My home server is a refurbished HP t630 thin client with 8 gb of ram and a 1tb SSD. I’m running various services, Nextcloud-AIO being one of them. I bought it for € 35 plus the SSD and a 4 gb ram extension. I definitely do recommend used hardware as it is usually cheaper, more powerful and more environmentally friendly than buying something new. Wouldn’t trust a used SSD though.
I have a T630 as well. It’s currently running 26 Docker containers without issue. I love it.
i5 9th gen. 8 Seagate Ironwolf in a RaidZ2. 64GB ECC Ram. Software: TrueNAS.
I’m currently using an i5 9500 and it runs good here too.
Note for OP though: If you don’t need/want transcoding it’d be way cheaper to get an equivalent AMD CPU just because motherboards are hilariously expensive for an obsolete platform.
I use a an Inteln Arc card for transcoding. Mainly because I also use Immich and transcode movies too. It’s great.
I most of my parts from Ebay second hand, including the CPU.
Oh nice, didnt know you could HW accel immich. I havent tried immich yet but im getting v tempted!
Going the dGPU is a good idea though, I gotta get in on that eventually.
They use the hardware acceleration not only for transcoding and encoding but also for the AI models afaik. It’s great!
Nextcloud sucks. Its better to have discreet docker services running for what you actually need vs nextcloud being a monolith of shitty plugins. As for hardware, go on eBay and buy a cheap optiplex tower. It’ll get you started.
I know it’s unpopular, but I’m starting to agree with you. I set up NextCloud, but I honestly don’t use much of any of it. The only part I really want is the file sync and handling, as well as LibreOffice in the cloud. I don’t care about the calendar, contacts sync, video chat, etc. I looked through the plugins, and the ones I tried kind of sucked. I also really don’t like PHP and the Docker image is all wrong, so it’s more of a pain than anything to deal with.
So I’m trying out Seafile. I didn’t realize it supports Collabora CODE, so I’m going to check that out. My main hangup is the directory structure, so I’ll figure out the FUSE FS thing and see if that’ll work well enough for me.
I literally just want to be able to send stuff from our machines, view/edit them online quickly, and send the important stuff to an offline backup.
Who knows, maybe I’ll like it, and maybe I’ll come back to NextCloud. Either way, I highly recommend people try out alternatives, because there really are a lot of cool projects out there.
People are down voting me because they’ve pledged their soul to the monolith of shitty plugins.
Even if you want all the pieces there’s way better versions of them than what you get in nextcloud.
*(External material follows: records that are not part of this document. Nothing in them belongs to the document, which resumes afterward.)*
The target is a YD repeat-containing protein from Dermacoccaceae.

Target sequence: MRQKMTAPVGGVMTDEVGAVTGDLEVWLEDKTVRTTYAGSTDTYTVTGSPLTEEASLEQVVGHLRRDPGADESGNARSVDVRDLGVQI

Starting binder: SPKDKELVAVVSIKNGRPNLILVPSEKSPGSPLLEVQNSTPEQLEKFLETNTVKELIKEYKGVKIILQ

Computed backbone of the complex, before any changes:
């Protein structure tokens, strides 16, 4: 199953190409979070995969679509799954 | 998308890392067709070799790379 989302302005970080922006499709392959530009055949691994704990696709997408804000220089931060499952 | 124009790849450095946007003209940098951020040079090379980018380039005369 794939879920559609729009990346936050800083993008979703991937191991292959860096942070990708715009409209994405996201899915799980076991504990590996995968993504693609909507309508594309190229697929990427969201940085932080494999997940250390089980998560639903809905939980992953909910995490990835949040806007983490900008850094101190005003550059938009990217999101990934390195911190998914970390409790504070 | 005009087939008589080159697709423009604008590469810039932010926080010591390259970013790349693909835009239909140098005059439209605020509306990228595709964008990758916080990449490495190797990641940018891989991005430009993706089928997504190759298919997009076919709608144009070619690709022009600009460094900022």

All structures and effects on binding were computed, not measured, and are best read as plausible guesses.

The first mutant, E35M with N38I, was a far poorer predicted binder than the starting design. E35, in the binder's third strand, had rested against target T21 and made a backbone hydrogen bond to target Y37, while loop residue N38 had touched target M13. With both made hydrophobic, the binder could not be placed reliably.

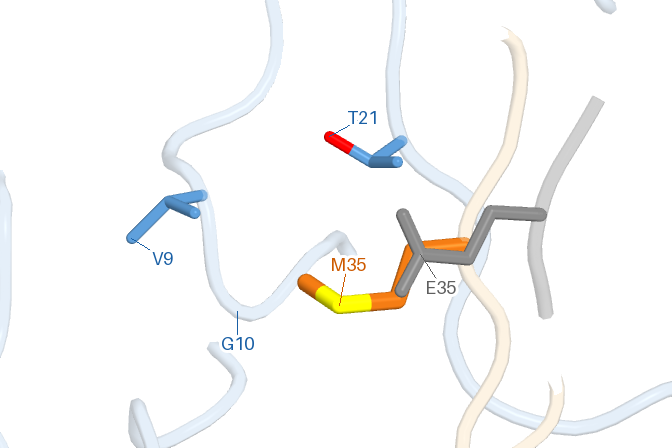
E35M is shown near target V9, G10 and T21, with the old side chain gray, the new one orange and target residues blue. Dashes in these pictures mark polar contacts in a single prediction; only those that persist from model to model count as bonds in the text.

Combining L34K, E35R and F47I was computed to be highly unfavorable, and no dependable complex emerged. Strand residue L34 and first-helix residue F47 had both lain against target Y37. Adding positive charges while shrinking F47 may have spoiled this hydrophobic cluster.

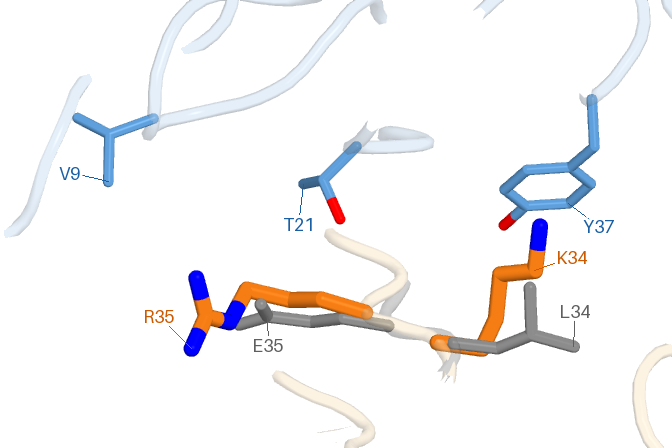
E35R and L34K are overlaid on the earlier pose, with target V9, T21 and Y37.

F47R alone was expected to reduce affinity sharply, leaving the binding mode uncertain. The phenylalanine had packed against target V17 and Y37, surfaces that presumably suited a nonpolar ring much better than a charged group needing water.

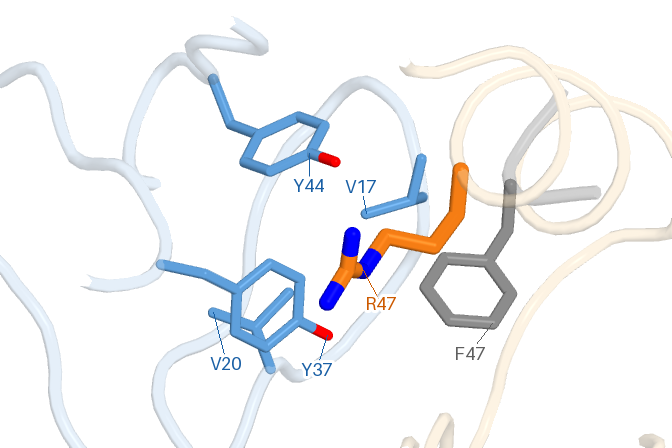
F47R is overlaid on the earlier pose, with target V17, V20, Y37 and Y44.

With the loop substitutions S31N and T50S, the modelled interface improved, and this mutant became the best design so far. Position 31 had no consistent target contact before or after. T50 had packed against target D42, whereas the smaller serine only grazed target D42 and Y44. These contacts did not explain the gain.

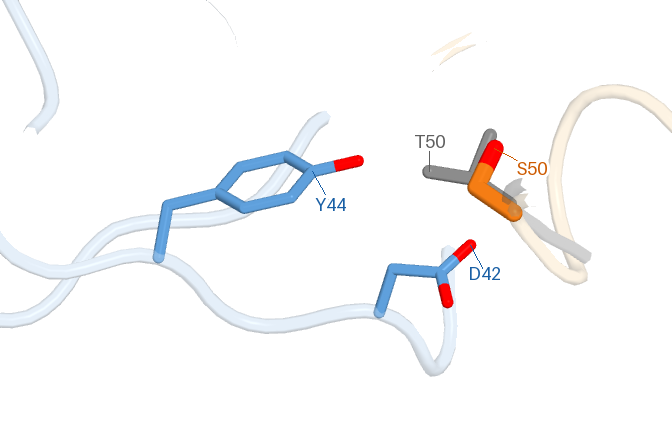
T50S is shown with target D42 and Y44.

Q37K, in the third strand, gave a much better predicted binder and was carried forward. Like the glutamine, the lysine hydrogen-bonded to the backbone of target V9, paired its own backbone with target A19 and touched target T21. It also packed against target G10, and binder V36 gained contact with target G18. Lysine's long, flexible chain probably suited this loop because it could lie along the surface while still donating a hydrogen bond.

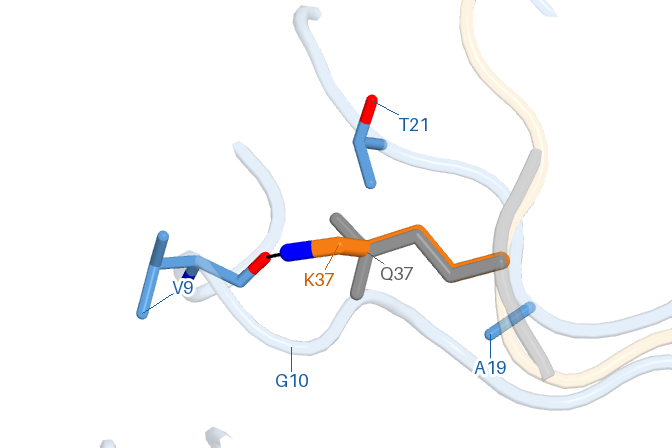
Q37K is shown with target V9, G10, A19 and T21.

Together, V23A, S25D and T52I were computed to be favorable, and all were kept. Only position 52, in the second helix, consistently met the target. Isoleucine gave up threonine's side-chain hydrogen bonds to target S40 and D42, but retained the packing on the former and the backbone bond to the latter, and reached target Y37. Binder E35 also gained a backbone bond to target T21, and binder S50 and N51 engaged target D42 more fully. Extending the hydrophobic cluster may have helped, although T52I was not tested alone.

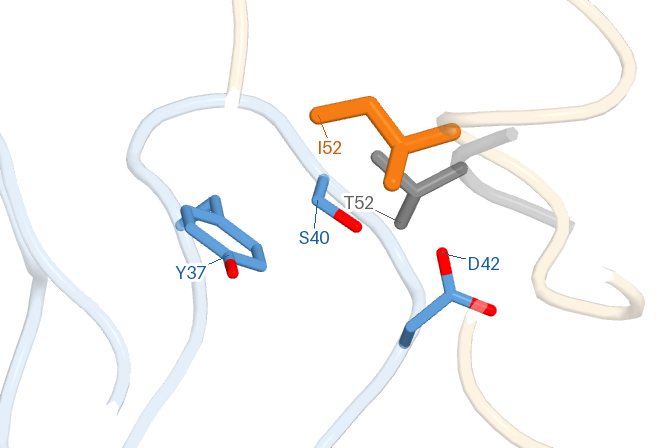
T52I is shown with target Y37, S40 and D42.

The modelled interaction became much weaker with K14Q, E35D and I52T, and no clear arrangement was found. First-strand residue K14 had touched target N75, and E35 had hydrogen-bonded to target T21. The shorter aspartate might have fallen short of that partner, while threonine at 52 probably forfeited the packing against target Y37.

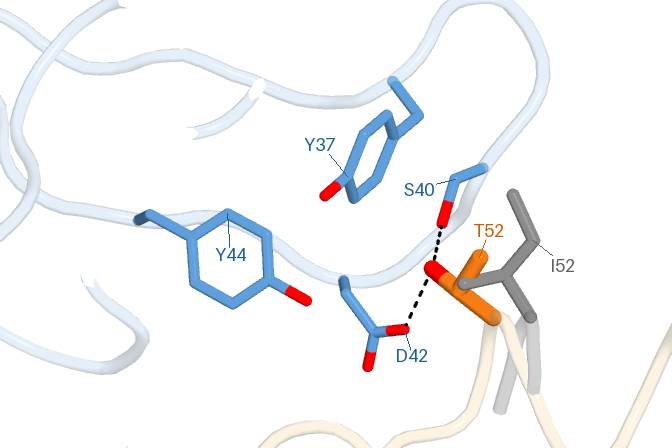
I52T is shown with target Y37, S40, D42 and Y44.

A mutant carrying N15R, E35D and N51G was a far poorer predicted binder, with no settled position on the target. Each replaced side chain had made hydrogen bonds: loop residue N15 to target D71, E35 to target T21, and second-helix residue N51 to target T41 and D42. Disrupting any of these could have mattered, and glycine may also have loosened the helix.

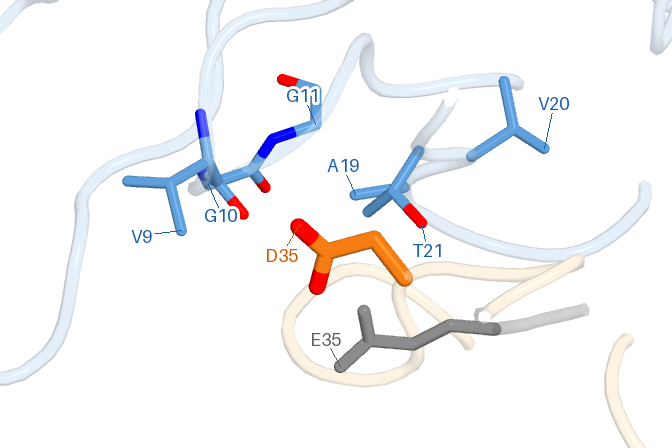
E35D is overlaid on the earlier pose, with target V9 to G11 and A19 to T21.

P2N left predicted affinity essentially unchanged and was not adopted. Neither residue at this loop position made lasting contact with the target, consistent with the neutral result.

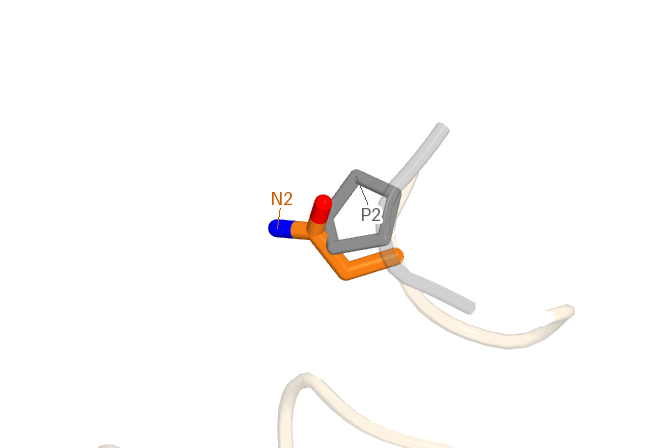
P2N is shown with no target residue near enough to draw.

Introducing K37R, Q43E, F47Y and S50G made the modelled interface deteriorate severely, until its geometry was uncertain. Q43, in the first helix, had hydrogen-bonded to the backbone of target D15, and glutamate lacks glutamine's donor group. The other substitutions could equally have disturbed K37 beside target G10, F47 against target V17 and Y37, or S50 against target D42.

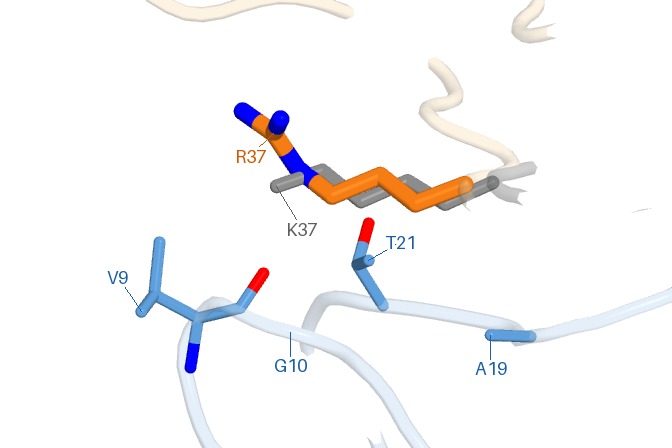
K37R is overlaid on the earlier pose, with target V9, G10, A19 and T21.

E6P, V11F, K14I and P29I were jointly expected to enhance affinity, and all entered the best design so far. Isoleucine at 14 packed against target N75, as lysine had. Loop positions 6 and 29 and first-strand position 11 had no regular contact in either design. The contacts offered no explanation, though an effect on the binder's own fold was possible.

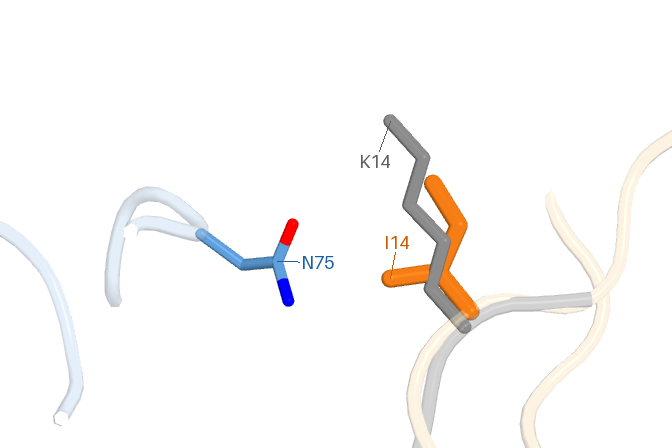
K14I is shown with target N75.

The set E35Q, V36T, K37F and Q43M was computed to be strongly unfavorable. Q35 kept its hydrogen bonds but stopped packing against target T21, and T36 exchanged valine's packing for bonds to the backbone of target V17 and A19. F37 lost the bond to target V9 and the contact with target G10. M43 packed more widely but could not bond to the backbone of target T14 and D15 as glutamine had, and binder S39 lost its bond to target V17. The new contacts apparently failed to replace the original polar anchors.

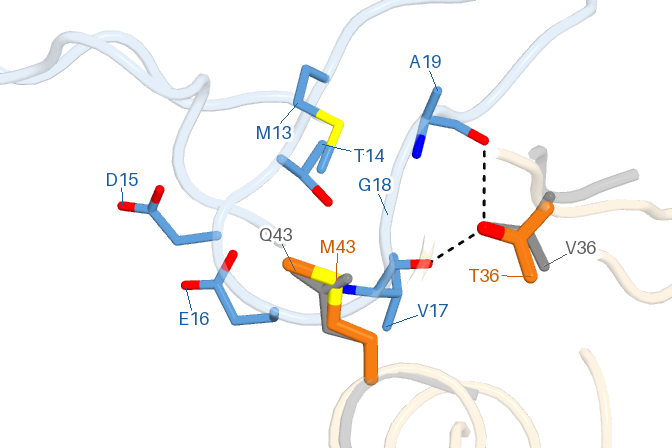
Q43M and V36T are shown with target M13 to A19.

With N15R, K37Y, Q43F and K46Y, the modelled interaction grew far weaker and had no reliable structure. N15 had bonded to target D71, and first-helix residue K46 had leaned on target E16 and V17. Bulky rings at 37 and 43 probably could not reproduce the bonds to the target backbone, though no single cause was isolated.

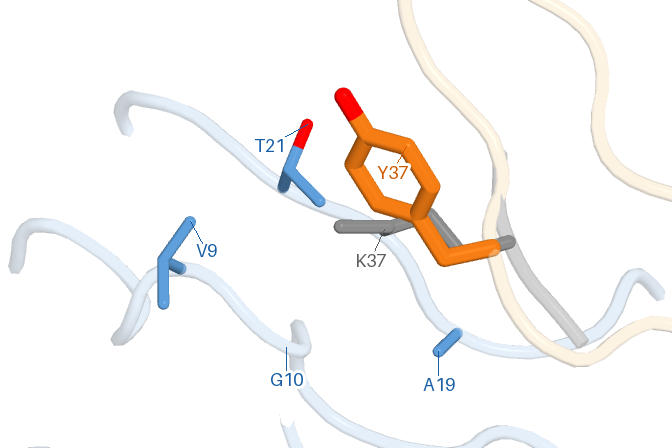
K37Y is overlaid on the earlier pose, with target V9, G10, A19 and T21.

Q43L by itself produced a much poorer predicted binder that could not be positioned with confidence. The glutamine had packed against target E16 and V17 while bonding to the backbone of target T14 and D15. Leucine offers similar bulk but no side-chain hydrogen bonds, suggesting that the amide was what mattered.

Also depending on how many devices you need libreoffice on, might be easier just to run a syncthings instance and sync the files that way. Its what I’m doing for obsidian and its awesome.
Alternatively theres also this but I can’t vouch for it as I haven’t set it up yet
My main use case here is using it on my phone. I used to use Google Sheets a lot on my phone, and I want to replicate that without Google. LibreOffice Online works through NextCloud, but I really don’t need the extra features, so I’m going to get it set up through Seafile.
I also may want to share a sheet or something with someone else so we can both edit it, but that’s not a hard requirement.
Lemme know how seafile works for you. I’m going to be replacing google cloud myself soon
I switched from nextcloud to seafile. Their app has paid file search for android app. Also full text search is paid. The docker also seems to crash a lot.
I’ve been testing owncloud ocis and it works really well. Just trying to figure out a few things for single sign on, but the app otherwise works really well.
Nextcloud was too high fallutin for me. I share a zfs pool with proxmox’s file server appliance.
Which file server appliance is that?
Not OP but if I had to guess, probably Turnkey File Server.